### [Problem requirements]
Spot each line in the data below containing "True" and copy it.

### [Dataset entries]
--- START ---

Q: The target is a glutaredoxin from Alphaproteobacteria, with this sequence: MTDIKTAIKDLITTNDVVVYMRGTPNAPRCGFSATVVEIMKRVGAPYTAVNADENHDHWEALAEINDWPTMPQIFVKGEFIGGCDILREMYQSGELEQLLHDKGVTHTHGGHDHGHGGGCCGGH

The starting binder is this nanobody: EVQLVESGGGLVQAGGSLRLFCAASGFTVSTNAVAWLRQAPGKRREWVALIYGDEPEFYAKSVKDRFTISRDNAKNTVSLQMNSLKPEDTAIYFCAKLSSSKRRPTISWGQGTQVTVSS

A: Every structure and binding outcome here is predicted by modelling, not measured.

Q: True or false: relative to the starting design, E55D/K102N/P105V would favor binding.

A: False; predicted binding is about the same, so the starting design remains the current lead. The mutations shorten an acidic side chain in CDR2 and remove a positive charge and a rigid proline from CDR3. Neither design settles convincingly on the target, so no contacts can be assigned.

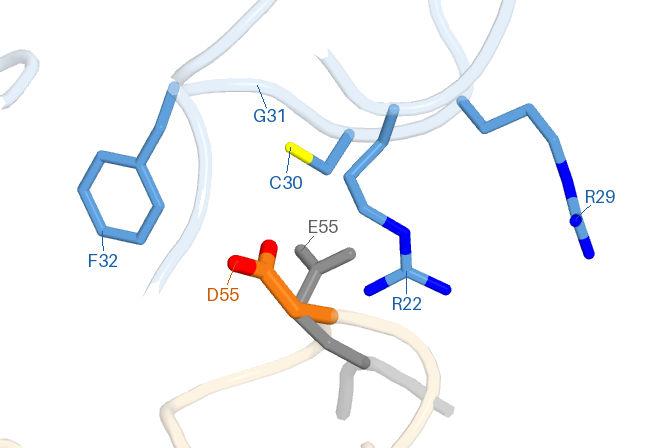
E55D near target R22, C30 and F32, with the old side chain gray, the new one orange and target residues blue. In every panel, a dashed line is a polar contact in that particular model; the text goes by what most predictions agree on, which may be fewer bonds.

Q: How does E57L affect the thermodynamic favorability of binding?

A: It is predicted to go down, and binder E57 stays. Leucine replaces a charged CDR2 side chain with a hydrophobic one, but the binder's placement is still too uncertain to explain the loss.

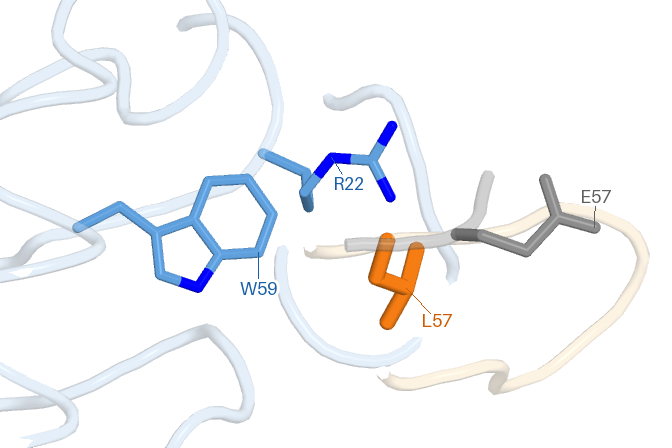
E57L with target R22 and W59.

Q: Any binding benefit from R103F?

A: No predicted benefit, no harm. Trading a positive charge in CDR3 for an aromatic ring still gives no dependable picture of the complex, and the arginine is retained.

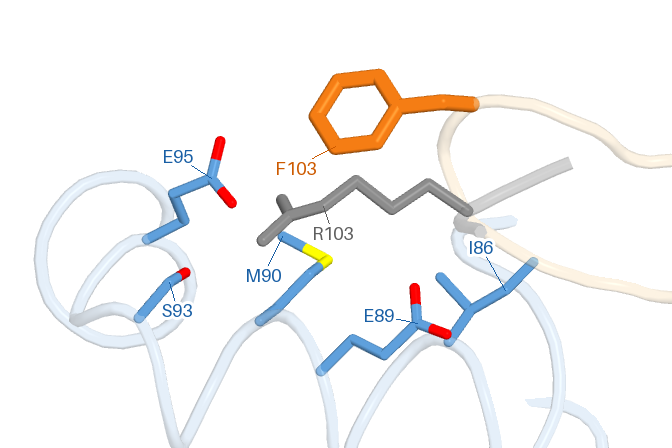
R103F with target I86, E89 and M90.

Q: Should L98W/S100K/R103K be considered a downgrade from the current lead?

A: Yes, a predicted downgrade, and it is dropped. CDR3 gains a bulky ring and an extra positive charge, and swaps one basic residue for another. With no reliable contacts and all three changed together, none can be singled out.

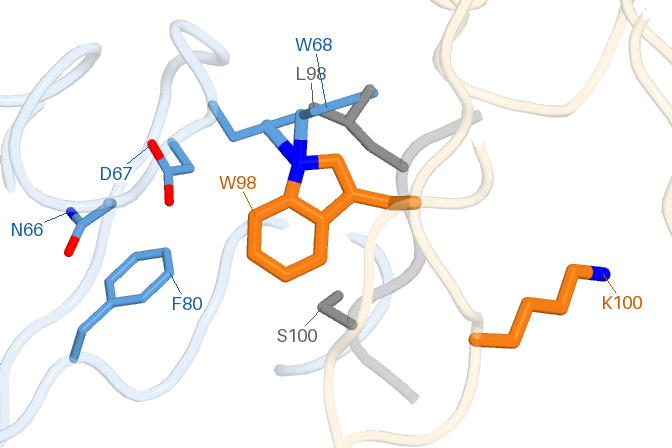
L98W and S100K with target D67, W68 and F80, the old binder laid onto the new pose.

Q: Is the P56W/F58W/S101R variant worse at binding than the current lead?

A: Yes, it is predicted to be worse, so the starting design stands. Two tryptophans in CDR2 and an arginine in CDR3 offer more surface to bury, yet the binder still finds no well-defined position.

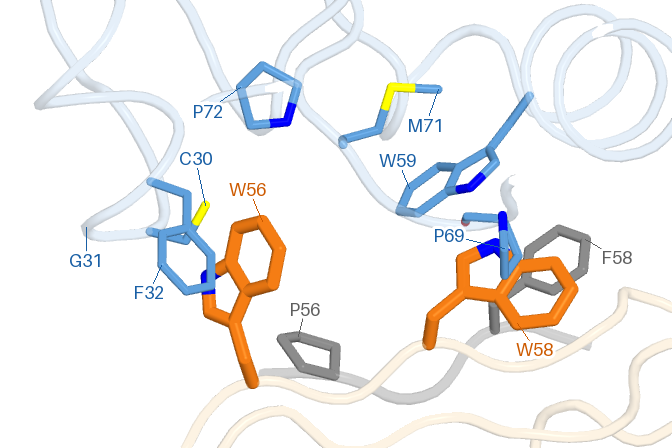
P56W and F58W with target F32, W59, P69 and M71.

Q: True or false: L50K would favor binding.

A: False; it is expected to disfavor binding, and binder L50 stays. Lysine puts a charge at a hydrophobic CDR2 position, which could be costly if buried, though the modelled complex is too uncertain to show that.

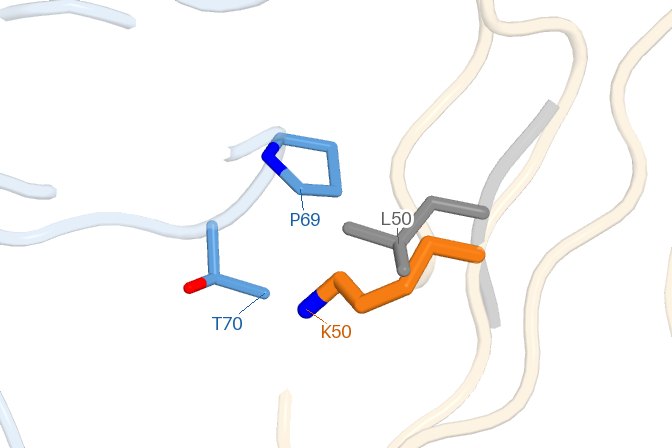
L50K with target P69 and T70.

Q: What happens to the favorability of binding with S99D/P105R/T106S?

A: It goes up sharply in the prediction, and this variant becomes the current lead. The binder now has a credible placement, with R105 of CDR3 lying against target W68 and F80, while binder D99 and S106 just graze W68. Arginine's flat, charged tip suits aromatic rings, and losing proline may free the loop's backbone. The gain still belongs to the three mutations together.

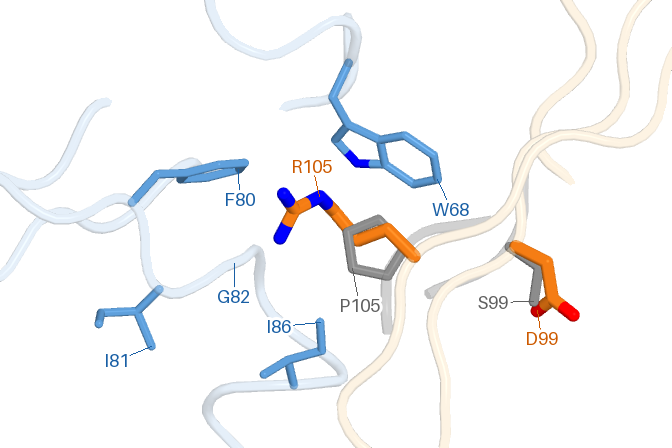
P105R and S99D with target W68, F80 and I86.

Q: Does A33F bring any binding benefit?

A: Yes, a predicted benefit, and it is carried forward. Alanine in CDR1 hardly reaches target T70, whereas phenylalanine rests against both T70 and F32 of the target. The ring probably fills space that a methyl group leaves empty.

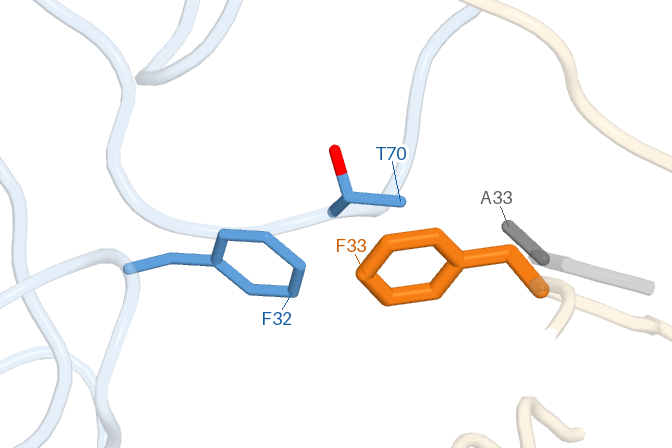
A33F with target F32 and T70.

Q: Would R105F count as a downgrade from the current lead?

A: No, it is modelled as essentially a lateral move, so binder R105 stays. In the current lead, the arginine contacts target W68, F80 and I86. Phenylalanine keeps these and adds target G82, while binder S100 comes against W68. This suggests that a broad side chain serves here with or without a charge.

--- END ---

### [Output for this task]
Q: True or false: relative to the starting design, E55D/K102N/P105V would favor binding.
Q: True or false: L50K would favor binding.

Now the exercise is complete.